→ **What is expected**
Collect every line of the records below that contains the word "loses".

→ **Provided data**
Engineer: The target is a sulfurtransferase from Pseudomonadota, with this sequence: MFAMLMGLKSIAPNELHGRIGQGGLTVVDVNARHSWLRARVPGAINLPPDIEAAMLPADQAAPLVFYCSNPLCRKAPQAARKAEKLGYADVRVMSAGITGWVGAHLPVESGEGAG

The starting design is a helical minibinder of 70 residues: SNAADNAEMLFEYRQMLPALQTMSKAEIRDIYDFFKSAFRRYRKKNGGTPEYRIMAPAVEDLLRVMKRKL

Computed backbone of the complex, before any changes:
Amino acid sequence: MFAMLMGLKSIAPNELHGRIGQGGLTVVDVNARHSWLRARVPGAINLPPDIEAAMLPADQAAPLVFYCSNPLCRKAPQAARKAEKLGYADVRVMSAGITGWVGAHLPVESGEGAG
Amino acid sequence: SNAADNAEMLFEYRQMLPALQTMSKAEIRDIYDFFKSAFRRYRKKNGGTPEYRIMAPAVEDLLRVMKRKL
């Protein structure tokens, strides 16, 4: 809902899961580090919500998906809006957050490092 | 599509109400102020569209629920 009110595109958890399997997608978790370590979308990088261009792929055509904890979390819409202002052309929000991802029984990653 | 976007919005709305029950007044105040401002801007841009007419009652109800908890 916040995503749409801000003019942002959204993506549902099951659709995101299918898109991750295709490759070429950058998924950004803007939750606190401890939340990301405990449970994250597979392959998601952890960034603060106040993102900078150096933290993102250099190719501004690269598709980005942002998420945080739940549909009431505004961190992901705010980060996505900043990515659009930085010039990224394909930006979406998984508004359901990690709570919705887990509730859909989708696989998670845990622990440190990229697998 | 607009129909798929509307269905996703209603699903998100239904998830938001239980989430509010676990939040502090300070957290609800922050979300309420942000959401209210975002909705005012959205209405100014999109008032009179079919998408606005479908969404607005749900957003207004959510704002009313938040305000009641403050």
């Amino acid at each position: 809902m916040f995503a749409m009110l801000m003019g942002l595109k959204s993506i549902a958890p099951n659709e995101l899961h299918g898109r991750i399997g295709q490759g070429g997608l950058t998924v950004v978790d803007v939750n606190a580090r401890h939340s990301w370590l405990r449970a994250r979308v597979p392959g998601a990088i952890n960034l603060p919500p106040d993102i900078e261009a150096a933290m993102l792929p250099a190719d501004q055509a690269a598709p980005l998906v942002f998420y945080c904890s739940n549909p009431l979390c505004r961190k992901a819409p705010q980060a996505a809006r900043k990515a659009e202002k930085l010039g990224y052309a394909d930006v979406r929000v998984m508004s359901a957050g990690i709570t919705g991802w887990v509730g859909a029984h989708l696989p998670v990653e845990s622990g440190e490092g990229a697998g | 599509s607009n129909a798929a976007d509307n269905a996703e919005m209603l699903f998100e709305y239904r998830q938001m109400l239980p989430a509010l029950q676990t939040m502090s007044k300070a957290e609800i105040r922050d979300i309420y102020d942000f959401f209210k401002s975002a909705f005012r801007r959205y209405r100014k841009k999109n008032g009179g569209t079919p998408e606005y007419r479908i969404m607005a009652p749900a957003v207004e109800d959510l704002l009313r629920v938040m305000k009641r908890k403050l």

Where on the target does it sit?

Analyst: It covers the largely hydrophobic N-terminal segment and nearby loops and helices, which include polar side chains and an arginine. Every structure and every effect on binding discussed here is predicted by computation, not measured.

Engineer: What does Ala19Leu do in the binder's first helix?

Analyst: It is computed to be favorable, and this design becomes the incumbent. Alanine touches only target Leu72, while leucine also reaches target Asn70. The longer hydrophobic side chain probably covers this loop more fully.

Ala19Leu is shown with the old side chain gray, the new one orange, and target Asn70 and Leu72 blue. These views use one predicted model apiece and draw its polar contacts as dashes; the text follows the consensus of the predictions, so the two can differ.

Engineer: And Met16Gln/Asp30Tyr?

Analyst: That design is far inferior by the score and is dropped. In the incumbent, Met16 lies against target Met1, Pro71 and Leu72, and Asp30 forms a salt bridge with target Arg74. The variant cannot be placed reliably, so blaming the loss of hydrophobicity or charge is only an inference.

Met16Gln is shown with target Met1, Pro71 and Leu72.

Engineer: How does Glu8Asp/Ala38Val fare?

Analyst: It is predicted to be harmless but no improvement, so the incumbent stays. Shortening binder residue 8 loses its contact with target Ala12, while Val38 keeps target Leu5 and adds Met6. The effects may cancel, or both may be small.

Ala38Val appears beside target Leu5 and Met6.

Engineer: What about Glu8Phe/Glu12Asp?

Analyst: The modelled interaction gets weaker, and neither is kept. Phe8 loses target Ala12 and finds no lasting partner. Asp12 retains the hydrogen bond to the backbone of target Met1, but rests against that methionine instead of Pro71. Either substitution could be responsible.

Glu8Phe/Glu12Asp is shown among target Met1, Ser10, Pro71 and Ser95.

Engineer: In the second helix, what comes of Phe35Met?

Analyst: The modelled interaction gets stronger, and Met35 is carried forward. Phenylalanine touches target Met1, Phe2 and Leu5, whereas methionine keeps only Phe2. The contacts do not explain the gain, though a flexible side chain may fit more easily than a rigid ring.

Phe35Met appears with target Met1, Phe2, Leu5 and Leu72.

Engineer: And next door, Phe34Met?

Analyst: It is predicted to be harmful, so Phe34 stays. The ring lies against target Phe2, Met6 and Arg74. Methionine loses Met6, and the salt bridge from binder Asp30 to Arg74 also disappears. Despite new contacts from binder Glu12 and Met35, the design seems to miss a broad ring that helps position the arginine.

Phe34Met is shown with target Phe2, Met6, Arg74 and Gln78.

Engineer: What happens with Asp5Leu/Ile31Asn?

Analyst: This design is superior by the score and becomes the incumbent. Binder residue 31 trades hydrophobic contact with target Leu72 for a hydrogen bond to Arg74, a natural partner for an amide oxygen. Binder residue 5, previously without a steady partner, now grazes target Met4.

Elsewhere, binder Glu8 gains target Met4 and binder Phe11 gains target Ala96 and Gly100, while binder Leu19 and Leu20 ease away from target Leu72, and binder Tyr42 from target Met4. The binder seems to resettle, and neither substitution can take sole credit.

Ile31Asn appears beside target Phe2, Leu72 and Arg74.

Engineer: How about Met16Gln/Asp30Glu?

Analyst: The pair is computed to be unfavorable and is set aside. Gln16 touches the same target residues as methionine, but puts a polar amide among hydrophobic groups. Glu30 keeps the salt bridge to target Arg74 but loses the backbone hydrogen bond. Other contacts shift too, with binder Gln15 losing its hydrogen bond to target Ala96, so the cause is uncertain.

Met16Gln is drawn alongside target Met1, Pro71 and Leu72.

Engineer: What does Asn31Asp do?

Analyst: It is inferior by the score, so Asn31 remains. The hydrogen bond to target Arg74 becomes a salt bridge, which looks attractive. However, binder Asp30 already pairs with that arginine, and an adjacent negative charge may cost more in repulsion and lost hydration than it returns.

→ **Expected answer**
Analyst: It is predicted to be harmless but no improvement, so the incumbent stays. Shortening binder residue 8 loses its contact with target Ala12, while Val38 keeps target Leu5 and adds Met6. The effects may cancel, or both may be small.
Analyst: The modelled interaction gets weaker, and neither is kept. Phe8 loses target Ala12 and finds no lasting partner. Asp12 retains the hydrogen bond to the backbone of target Met1, but rests against that methionine instead of Pro71. Either substitution could be responsible.
Analyst: It is predicted to be harmful, so Phe34 stays. The ring lies against target Phe2, Met6 and Arg74. Methionine loses Met6, and the salt bridge from binder Asp30 to Arg74 also disappears. Despite new contacts from binder Glu12 and Met35, the design seems to miss a broad ring that helps position the arginine.
Analyst: The pair is computed to be unfavorable and is set aside. Gln16 touches the same target residues as methionine, but puts a polar amide among hydrophobic groups. Glu30 keeps the salt bridge to target Arg74 but loses the backbone hydrogen bond. Other contacts shift too, with binder Gln15 losing its hydrogen bond to target Ala96, so the cause is uncertain.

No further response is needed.